[Stored records]
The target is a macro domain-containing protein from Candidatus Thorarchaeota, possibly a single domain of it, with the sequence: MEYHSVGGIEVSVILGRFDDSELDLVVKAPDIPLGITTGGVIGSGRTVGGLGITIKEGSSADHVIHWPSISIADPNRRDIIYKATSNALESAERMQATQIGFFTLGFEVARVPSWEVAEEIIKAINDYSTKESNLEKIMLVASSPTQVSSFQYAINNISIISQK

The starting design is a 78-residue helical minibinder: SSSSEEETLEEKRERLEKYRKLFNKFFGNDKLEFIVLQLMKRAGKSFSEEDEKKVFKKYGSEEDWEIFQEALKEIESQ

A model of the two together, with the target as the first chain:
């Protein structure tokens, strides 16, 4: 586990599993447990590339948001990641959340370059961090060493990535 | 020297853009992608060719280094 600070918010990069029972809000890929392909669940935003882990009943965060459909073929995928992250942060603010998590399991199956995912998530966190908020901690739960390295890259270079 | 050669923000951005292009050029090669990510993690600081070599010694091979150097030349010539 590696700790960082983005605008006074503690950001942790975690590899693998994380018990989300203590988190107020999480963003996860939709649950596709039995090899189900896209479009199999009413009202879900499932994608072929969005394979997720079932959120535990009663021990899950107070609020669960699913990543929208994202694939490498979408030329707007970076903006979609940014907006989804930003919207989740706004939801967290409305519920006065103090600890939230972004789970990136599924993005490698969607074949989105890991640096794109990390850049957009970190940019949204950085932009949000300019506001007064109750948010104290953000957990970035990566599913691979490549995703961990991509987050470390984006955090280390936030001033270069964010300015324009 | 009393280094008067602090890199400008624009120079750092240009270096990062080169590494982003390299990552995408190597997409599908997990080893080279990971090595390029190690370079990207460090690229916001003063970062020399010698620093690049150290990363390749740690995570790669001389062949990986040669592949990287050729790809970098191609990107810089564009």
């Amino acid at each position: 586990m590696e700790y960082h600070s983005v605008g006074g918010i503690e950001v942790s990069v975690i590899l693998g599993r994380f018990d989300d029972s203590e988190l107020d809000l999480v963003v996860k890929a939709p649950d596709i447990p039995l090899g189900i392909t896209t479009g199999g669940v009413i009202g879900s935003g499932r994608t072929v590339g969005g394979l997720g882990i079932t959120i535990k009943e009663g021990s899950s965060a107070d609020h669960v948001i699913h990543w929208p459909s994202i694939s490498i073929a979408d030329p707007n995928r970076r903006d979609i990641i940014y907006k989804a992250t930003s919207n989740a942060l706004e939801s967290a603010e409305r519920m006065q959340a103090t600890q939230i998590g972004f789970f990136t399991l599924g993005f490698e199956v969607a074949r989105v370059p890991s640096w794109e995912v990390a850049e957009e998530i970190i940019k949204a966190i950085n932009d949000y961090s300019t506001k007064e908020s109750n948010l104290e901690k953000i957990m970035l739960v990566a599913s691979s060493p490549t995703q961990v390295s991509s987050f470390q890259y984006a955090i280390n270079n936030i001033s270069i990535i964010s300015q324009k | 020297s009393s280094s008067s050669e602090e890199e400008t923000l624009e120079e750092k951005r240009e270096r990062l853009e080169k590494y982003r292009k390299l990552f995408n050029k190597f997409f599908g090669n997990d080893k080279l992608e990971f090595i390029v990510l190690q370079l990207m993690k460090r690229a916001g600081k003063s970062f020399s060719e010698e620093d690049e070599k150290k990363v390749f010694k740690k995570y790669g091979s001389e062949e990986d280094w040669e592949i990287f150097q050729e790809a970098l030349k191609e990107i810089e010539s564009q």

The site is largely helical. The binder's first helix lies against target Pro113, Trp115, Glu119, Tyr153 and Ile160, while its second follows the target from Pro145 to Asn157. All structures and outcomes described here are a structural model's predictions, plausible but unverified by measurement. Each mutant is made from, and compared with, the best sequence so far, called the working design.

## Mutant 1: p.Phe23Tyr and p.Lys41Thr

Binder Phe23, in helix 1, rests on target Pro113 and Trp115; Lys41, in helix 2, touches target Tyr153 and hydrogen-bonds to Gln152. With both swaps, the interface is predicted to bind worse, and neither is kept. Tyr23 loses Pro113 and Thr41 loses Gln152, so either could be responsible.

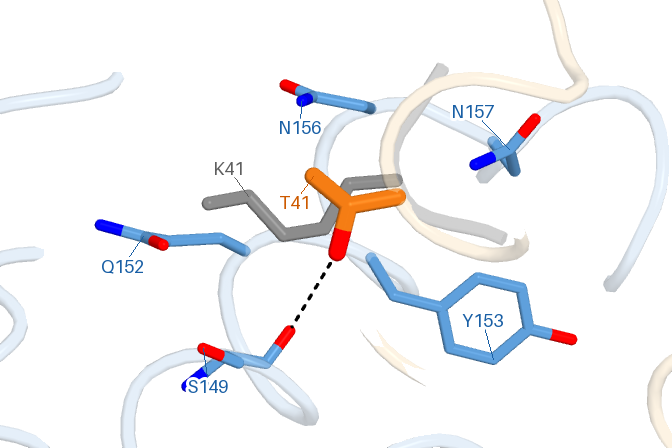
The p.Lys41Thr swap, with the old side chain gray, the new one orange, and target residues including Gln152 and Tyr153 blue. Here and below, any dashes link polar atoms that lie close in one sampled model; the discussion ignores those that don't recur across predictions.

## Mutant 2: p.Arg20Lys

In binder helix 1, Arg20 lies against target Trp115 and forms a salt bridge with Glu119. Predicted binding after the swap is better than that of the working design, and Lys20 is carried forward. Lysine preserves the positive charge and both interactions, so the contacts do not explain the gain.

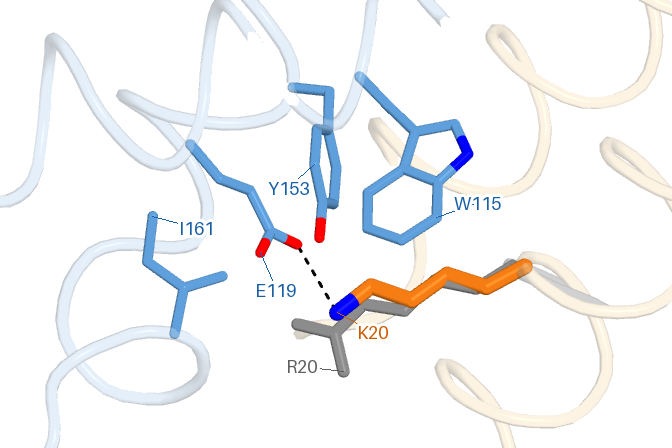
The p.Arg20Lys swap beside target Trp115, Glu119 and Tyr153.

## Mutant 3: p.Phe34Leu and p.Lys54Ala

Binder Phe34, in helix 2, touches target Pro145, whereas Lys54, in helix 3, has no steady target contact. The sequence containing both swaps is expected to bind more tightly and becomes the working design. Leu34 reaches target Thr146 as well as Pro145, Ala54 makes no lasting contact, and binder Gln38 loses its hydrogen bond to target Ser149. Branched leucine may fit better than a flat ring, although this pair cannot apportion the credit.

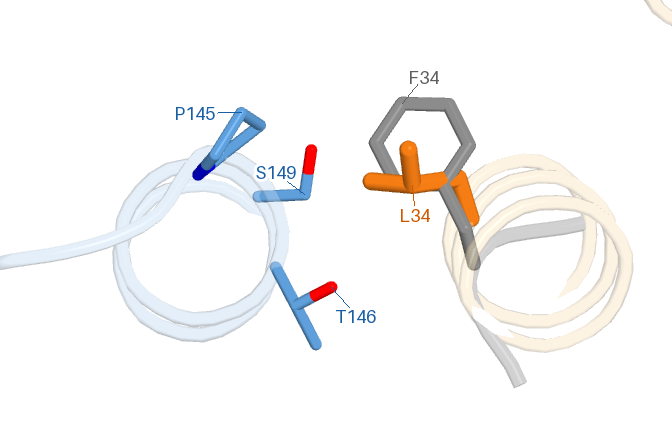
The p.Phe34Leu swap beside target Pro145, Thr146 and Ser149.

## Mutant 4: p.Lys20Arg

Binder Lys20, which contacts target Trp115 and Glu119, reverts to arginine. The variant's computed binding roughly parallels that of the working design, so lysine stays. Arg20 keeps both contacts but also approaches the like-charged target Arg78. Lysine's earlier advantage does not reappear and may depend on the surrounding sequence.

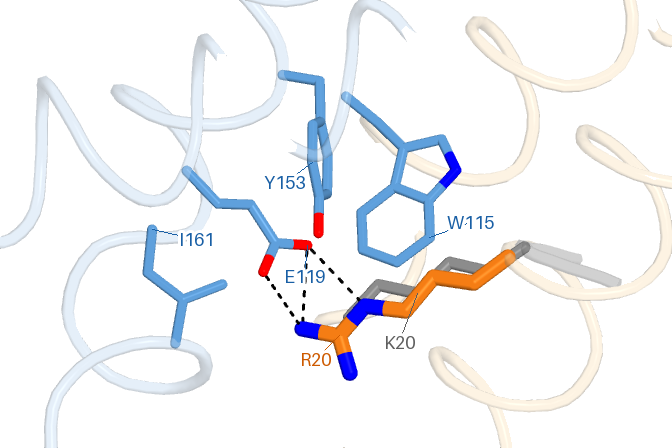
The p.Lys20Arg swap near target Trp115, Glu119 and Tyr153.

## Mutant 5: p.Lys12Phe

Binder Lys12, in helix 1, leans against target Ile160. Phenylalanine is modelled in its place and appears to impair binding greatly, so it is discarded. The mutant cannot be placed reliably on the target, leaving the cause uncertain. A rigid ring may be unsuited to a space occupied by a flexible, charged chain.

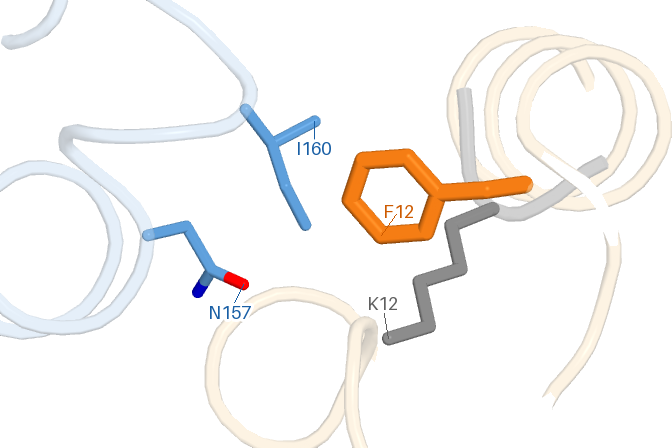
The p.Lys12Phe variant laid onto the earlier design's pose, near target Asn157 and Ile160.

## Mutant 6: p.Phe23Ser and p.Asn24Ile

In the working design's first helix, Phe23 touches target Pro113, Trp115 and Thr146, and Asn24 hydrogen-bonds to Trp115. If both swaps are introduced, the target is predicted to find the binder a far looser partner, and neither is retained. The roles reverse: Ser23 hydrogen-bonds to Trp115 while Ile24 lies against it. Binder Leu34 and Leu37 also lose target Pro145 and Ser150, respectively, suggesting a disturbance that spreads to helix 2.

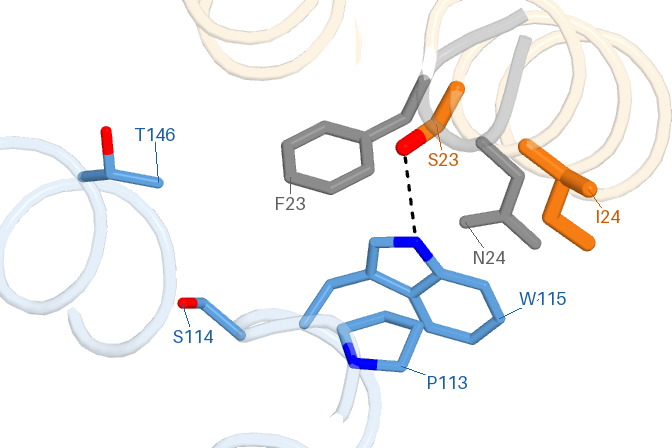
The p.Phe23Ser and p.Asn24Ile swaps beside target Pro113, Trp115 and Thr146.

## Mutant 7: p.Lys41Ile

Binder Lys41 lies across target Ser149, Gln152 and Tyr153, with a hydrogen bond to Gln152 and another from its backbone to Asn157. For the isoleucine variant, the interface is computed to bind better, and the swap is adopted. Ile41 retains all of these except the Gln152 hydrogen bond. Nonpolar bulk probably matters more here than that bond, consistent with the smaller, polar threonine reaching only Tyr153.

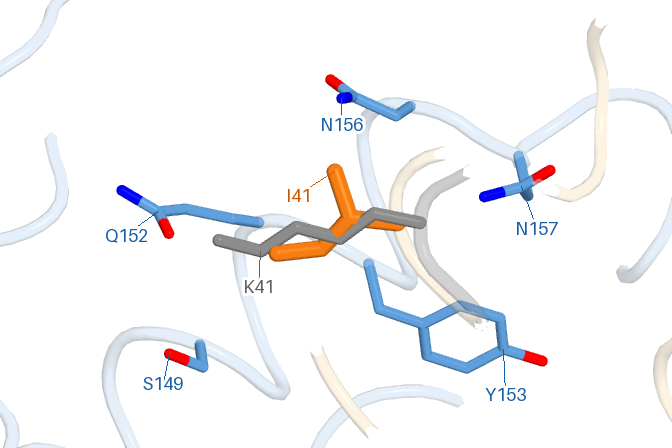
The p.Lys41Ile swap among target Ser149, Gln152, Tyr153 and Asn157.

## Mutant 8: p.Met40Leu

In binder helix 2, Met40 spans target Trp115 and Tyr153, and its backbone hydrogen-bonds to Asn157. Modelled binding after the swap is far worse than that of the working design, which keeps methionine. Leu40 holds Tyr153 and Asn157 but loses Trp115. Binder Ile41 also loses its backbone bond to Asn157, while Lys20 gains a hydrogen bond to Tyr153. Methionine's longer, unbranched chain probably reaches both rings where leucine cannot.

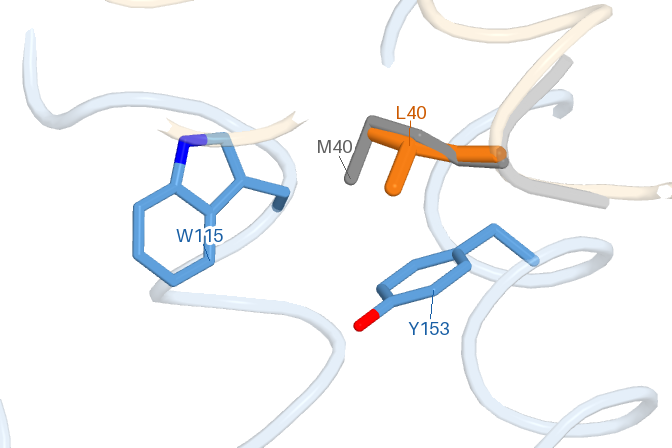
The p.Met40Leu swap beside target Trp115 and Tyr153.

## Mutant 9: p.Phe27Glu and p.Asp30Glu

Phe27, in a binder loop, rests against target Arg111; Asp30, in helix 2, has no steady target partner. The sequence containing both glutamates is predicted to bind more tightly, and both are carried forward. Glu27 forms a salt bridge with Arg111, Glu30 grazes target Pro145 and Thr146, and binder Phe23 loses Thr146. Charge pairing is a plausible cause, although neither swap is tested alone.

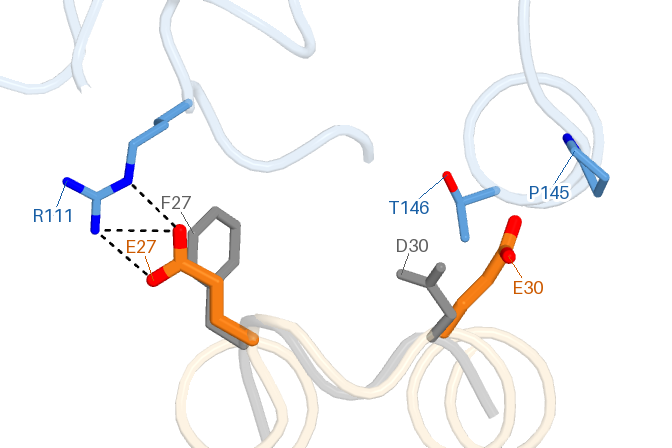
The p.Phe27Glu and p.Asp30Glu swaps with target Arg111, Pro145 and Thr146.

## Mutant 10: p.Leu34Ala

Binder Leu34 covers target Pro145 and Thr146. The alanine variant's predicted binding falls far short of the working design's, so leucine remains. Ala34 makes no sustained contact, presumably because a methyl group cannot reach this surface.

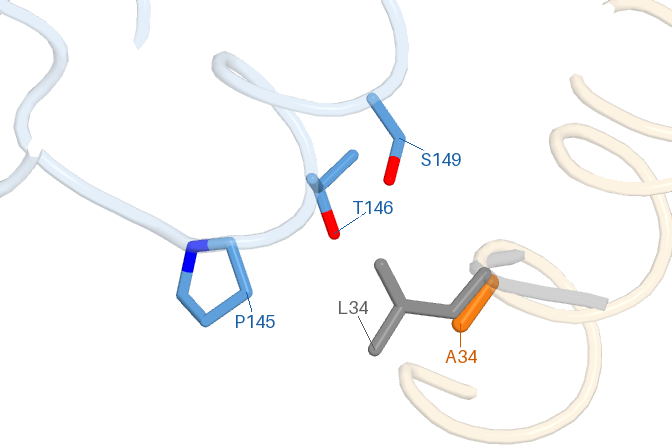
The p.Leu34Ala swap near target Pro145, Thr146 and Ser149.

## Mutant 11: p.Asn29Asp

ASSIGNMENT ▸ Make a copy of each line in the records above that has the word "binding".

OUTPUT ▸
In binder helix 1, Arg20 lies against target Trp115 and forms a salt bridge with Glu119. Predicted binding after the swap is better than that of the working design, and Lys20 is carried forward. Lysine preserves the positive charge and both interactions, so the contacts do not explain the gain.
Binder Lys20, which contacts target Trp115 and Glu119, reverts to arginine. The variant's computed binding roughly parallels that of the working design, so lysine stays. Arg20 keeps both contacts but also approaches the like-charged target Arg78. Lysine's earlier advantage does not reappear and may depend on the surrounding sequence.
Binder Lys12, in helix 1, leans against target Ile160. Phenylalanine is modelled in its place and appears to impair binding greatly, so it is discarded. The mutant cannot be placed reliably on the target, leaving the cause uncertain. A rigid ring may be unsuited to a space occupied by a flexible, charged chain.
In binder helix 2, Met40 spans target Trp115 and Tyr153, and its backbone hydrogen-bonds to Asn157. Modelled binding after the swap is far worse than that of the working design, which keeps methionine. Leu40 holds Tyr153 and Asn157 but loses Trp115. Binder Ile41 also loses its backbone bond to Asn157, while Lys20 gains a hydrogen bond to Tyr153. Methionine's longer, unbranched chain probably reaches both rings where leucine cannot.
Binder Leu34 covers target Pro145 and Thr146. The alanine variant's predicted binding falls far short of the working design's, so leucine remains. Ala34 makes no sustained contact, presumably because a methyl group cannot reach this surface.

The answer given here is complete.